● **What the exercise asks**: Report every line of the records beneath this task that holds the string "were".

═══ Records to process ═══

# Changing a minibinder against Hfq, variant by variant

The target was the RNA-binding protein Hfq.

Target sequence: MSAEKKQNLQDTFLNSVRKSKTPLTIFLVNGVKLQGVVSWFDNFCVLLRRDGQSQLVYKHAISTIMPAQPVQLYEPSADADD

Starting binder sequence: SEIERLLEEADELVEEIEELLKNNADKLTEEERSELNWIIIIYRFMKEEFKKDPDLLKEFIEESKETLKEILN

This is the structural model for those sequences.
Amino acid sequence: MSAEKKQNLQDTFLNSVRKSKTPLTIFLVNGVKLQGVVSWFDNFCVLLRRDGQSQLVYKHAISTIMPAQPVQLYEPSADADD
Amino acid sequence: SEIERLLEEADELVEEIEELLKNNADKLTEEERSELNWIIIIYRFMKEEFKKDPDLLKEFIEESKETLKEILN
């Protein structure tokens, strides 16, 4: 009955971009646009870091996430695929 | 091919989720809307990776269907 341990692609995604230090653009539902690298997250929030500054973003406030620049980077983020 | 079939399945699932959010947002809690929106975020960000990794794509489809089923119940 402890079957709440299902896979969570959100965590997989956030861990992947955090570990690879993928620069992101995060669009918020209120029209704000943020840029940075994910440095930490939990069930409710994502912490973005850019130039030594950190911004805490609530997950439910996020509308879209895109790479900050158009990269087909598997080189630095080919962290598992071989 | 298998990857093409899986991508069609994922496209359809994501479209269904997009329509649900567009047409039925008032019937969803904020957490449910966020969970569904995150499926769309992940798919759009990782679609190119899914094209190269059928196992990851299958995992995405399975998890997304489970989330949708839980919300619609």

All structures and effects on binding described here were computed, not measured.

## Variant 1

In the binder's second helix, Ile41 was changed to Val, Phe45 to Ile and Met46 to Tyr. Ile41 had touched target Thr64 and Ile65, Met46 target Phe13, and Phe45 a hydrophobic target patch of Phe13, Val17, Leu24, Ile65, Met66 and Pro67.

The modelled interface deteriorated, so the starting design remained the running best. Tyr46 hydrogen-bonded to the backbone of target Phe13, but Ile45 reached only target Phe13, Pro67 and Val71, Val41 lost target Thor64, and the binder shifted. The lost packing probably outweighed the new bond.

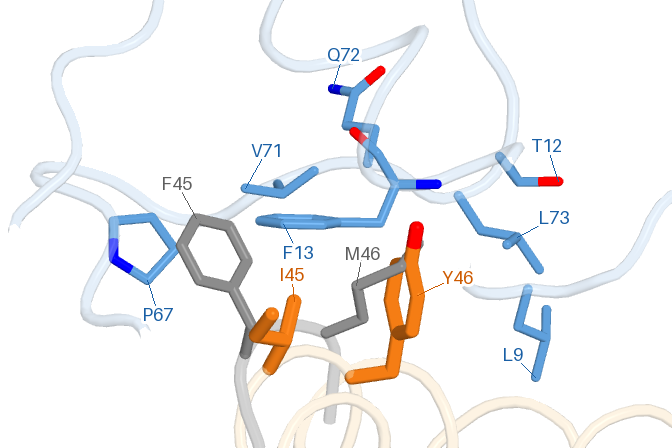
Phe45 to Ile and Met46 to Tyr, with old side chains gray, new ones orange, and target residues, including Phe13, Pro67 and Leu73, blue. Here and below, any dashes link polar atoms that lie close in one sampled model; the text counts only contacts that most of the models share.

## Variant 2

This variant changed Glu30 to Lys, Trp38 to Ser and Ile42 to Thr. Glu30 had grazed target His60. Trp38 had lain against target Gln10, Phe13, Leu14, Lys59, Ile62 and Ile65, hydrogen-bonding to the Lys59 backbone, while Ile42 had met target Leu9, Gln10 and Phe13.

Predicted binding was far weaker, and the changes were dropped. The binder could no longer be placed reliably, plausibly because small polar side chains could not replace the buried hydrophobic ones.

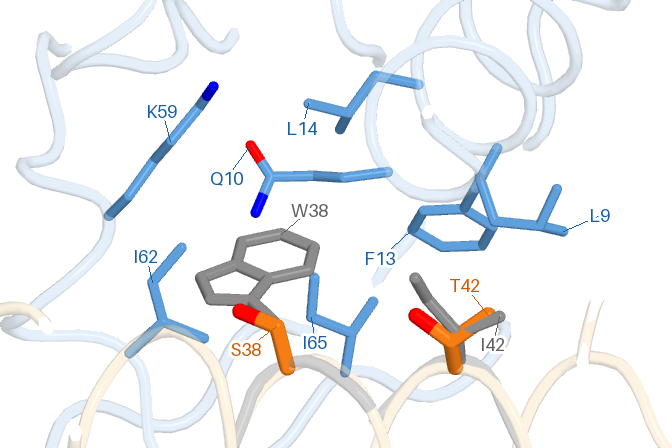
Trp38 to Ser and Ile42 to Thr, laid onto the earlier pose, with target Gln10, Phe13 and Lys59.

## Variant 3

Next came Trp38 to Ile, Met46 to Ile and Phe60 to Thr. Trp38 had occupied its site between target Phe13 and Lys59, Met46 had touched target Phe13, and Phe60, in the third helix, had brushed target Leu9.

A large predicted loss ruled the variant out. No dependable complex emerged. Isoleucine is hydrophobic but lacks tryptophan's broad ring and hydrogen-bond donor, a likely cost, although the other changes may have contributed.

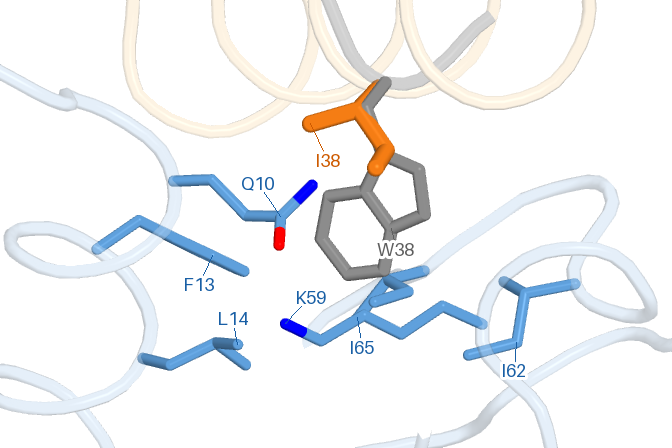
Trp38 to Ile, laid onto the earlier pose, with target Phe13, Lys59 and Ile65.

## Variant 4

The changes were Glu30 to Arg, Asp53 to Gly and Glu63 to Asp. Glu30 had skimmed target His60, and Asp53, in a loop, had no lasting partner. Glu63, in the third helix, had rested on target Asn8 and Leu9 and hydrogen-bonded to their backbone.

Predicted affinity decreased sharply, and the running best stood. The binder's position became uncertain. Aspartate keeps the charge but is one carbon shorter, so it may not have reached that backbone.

═══
═══ Records to process ═══

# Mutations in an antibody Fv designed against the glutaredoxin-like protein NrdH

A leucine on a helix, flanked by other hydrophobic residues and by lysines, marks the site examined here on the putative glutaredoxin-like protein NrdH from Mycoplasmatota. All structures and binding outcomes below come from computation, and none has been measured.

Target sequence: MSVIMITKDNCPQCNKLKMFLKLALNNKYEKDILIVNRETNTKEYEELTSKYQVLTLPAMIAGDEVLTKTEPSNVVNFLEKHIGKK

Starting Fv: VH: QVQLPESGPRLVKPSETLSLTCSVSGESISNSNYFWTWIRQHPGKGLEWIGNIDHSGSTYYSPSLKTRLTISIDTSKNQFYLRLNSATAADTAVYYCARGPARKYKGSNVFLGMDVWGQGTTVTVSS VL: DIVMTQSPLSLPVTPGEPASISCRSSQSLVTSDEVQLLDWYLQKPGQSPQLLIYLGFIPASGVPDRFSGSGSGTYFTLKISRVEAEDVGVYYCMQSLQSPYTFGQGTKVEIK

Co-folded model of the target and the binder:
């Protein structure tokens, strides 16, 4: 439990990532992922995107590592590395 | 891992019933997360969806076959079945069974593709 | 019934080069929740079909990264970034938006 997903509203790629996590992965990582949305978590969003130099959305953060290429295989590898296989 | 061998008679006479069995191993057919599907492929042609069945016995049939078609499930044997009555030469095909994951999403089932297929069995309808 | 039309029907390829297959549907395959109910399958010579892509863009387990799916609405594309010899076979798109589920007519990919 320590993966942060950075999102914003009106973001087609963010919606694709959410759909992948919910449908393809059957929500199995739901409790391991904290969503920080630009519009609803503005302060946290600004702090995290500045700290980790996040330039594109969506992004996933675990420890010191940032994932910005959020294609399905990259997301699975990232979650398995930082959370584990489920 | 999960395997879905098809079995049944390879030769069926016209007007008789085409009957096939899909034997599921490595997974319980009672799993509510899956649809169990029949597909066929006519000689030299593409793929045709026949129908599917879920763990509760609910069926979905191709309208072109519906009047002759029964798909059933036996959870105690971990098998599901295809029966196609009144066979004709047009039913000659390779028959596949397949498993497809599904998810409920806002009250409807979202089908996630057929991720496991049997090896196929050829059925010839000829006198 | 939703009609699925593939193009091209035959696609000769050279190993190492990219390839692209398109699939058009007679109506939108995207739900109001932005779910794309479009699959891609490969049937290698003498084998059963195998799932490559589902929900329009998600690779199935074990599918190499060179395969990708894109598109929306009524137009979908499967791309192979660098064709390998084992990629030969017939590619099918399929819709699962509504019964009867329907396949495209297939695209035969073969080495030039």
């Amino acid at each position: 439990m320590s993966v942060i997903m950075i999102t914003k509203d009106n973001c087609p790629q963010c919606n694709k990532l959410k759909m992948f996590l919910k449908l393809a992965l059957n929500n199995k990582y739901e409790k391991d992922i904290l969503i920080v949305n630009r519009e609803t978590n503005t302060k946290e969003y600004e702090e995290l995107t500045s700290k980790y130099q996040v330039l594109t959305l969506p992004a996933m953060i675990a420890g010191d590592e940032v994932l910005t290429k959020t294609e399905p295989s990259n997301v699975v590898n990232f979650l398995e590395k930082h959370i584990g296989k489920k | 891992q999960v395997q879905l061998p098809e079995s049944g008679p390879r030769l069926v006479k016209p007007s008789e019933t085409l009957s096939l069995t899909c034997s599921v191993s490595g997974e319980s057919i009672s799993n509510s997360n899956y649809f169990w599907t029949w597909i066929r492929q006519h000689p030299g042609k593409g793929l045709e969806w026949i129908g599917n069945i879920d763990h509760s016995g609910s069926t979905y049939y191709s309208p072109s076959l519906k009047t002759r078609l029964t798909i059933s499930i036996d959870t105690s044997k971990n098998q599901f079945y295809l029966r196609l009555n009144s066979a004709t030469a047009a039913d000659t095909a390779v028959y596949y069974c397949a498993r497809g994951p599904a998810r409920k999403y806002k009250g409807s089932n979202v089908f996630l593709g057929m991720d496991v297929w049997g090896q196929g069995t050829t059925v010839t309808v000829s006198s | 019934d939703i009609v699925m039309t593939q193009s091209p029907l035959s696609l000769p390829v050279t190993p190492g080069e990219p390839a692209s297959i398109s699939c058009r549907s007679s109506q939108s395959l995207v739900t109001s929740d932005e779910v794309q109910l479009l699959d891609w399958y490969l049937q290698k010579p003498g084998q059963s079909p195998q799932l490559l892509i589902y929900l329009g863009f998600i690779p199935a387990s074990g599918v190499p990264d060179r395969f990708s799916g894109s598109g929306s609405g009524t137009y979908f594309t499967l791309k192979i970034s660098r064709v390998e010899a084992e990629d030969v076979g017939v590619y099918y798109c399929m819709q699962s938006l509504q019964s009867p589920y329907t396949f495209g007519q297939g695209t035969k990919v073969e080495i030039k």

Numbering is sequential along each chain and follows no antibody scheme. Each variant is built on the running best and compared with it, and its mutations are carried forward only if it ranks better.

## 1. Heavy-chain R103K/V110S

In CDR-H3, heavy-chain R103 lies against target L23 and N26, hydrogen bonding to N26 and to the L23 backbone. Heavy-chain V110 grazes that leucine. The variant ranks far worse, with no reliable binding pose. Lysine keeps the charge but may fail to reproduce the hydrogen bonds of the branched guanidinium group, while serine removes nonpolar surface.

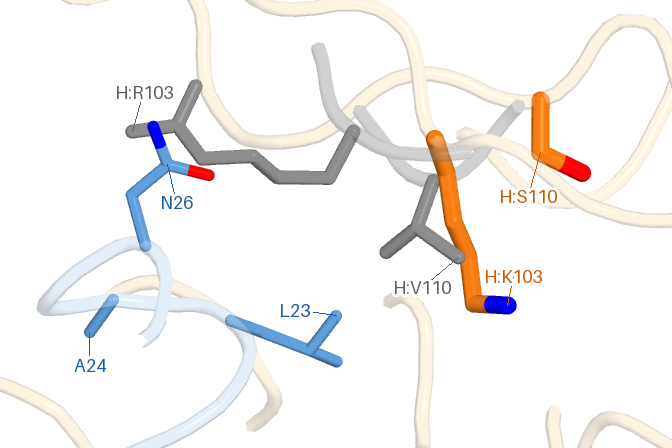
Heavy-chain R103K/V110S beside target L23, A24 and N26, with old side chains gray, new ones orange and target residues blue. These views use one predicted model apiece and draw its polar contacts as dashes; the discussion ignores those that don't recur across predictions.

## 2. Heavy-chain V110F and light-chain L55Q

═══

● **Response area**:
All structures and effects on binding described here were computed, not measured.
Predicted binding was far weaker, and the changes were dropped. The binder could no longer be placed reliably, plausibly because small polar side chains could not replace the buried hydrophobic ones.
The changes were Glu30 to Arg, Asp53 to Gly and Glu63 to Asp. Glu30 had skimmed target His60, and Asp53, in a loop, had no lasting partner. Glu63, in the third helix, had rested on target Asn8 and Leu9 and hydrogen-bonded to their backbone.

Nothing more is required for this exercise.